As one of the people who (reluctantly) advised the co-chairs to
drop this, let me clarify my position at least...

	* Requirements documents are good. 
	
	* Requirements documents that are either seriously
	ambiguous are not so good.
	
	* When there is a requirements document, protocol
	documents that don't satisfy those requirements are
	really, really bad.

Now, our current situation, as I see it, is:

(i) The WG is long overdue for getting results out.  We need to
finish and wind it down.  Things that block moving forward had
best be really, really, important.

(ii) If there is a requirements document in the queue that
doesn't appear consistent with the protocol documents, it is
unlikely that the latter will move forward before the differences
are resolved.  That is called "more delay".
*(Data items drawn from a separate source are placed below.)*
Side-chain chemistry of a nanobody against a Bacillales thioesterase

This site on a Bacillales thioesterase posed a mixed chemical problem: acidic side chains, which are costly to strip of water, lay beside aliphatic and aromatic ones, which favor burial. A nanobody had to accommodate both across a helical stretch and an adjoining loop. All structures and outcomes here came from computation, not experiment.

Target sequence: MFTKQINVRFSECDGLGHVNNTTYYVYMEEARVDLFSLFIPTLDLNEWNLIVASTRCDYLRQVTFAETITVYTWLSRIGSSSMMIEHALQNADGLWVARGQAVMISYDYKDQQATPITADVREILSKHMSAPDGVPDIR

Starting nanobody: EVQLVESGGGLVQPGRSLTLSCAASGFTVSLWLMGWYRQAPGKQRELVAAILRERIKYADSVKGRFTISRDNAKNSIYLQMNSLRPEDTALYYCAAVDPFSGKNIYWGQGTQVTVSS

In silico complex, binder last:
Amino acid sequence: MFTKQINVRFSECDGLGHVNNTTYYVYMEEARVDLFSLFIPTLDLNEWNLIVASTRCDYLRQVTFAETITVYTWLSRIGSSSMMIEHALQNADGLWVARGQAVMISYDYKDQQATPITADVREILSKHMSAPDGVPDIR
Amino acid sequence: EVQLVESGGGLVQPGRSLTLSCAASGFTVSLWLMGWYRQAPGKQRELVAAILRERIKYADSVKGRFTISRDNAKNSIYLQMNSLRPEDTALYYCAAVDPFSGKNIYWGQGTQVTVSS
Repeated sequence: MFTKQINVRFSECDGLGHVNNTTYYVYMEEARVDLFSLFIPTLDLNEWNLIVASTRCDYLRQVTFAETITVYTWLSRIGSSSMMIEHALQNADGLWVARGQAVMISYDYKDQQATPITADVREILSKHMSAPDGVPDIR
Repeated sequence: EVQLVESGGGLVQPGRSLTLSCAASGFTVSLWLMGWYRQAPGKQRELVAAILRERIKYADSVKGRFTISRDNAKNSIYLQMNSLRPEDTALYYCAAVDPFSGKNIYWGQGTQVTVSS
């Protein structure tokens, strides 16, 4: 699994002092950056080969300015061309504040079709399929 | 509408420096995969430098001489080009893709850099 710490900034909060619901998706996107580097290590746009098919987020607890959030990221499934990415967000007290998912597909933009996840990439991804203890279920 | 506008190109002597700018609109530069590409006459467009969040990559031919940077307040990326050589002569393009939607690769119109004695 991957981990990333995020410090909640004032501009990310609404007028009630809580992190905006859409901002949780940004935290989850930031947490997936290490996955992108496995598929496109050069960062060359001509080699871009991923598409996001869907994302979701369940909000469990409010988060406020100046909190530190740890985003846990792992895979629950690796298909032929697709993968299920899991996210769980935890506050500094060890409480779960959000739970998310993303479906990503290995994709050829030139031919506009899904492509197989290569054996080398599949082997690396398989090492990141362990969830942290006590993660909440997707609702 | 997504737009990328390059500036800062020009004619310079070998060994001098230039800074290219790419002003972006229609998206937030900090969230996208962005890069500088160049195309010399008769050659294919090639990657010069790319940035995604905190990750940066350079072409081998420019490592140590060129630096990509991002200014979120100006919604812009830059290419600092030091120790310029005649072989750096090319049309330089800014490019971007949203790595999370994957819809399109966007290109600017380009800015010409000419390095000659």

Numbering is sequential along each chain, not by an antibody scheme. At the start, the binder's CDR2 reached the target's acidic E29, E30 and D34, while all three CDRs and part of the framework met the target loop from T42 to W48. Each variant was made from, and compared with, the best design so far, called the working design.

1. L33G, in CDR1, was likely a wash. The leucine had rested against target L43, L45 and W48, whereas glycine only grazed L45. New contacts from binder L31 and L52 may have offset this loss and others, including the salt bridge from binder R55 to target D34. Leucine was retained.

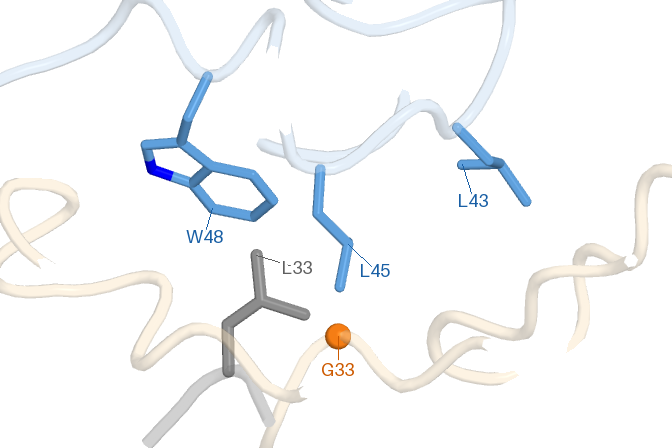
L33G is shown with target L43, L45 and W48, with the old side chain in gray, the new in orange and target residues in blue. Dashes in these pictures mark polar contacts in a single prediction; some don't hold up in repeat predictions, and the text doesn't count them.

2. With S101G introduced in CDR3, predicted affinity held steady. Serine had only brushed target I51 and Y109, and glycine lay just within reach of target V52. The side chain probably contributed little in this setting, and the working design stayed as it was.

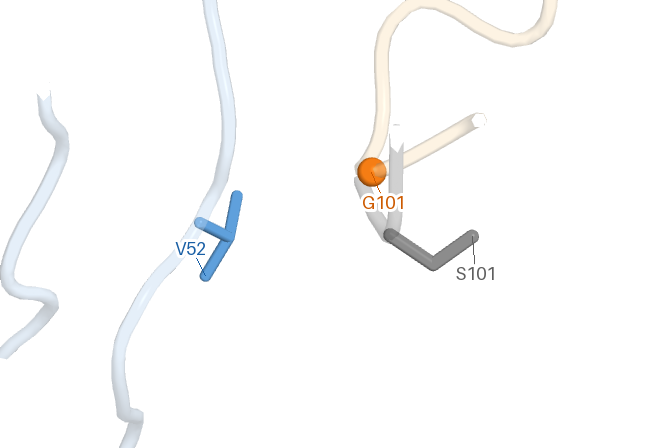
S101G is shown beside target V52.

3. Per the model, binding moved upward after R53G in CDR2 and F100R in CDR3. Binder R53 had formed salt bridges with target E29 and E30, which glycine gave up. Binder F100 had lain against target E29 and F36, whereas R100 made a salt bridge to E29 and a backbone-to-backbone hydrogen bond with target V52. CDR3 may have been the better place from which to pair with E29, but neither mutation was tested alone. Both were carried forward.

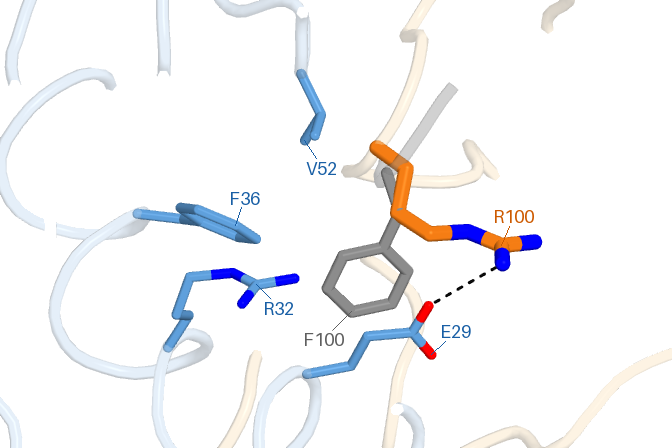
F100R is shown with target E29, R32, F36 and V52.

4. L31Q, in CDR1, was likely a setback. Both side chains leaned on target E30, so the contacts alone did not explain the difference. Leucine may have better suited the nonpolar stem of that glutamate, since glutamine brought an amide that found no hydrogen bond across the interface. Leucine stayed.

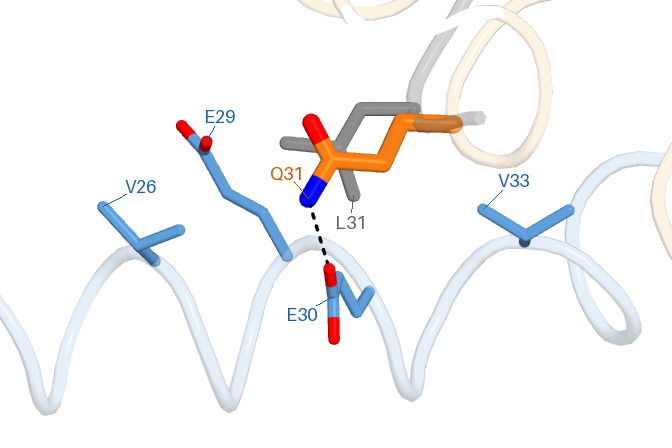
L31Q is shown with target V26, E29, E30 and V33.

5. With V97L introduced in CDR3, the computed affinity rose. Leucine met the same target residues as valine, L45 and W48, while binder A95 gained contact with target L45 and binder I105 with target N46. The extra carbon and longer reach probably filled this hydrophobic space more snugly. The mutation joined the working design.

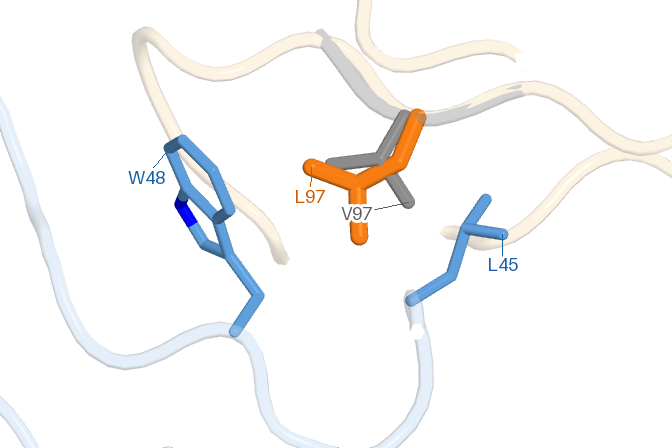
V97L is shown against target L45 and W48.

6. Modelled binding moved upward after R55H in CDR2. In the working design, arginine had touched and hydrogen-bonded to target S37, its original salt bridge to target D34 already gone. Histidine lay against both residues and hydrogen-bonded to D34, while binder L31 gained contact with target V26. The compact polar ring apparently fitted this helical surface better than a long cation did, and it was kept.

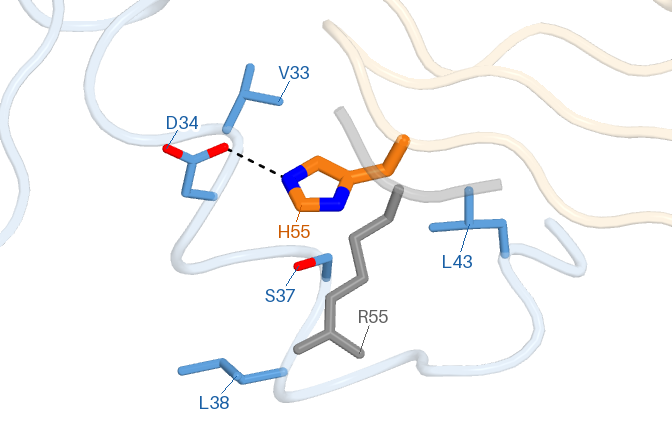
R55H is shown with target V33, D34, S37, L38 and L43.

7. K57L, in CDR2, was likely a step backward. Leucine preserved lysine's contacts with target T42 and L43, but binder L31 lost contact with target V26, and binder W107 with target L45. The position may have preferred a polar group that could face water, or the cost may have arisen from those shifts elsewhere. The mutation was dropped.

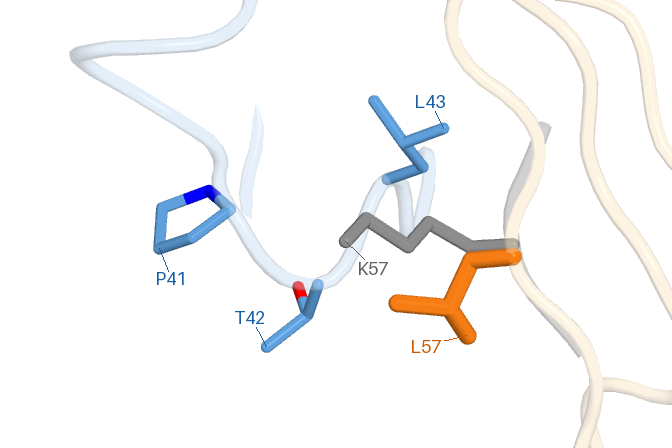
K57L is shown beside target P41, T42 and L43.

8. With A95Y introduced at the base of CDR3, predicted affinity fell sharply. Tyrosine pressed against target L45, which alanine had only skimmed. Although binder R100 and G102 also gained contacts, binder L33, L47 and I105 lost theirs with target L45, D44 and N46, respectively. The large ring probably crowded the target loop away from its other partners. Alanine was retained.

(iii) The current requirements draft has some writing problems
and dangling references, some technical problems, contains some
requirements statements that the current proposed protocols don't
satisfy.   And we (the co-chairs, the technical advisors, the
ADs) don't believe there is real WG consensus around the current
document (silence or nods from people who haven't read it
carefully don't count).   Fixing it would take significant time
and energy.  The experience of the past two years leads us to
believe that the energy isn't present, even if we were willing to
invest the time (and delay with WG).

On the other hand, one of the most important values of a
requirements document is that it provides a foundation for, and a
record of, a statement about the problem the WG tried to solve.
Having that seems quite important to us, but we think that
writing it and getting consensus on it would likely be a much
quicker process than cleaning up the requirements piece and
getting consensus on it.

That is, again, subject to discussion.  But I'd hope that those
who advocate keeping/ fixing the requirements doc explain why it
is important enough to keep the WG in operation --and hold up the
protocol documents-- for what I think would be many extra months.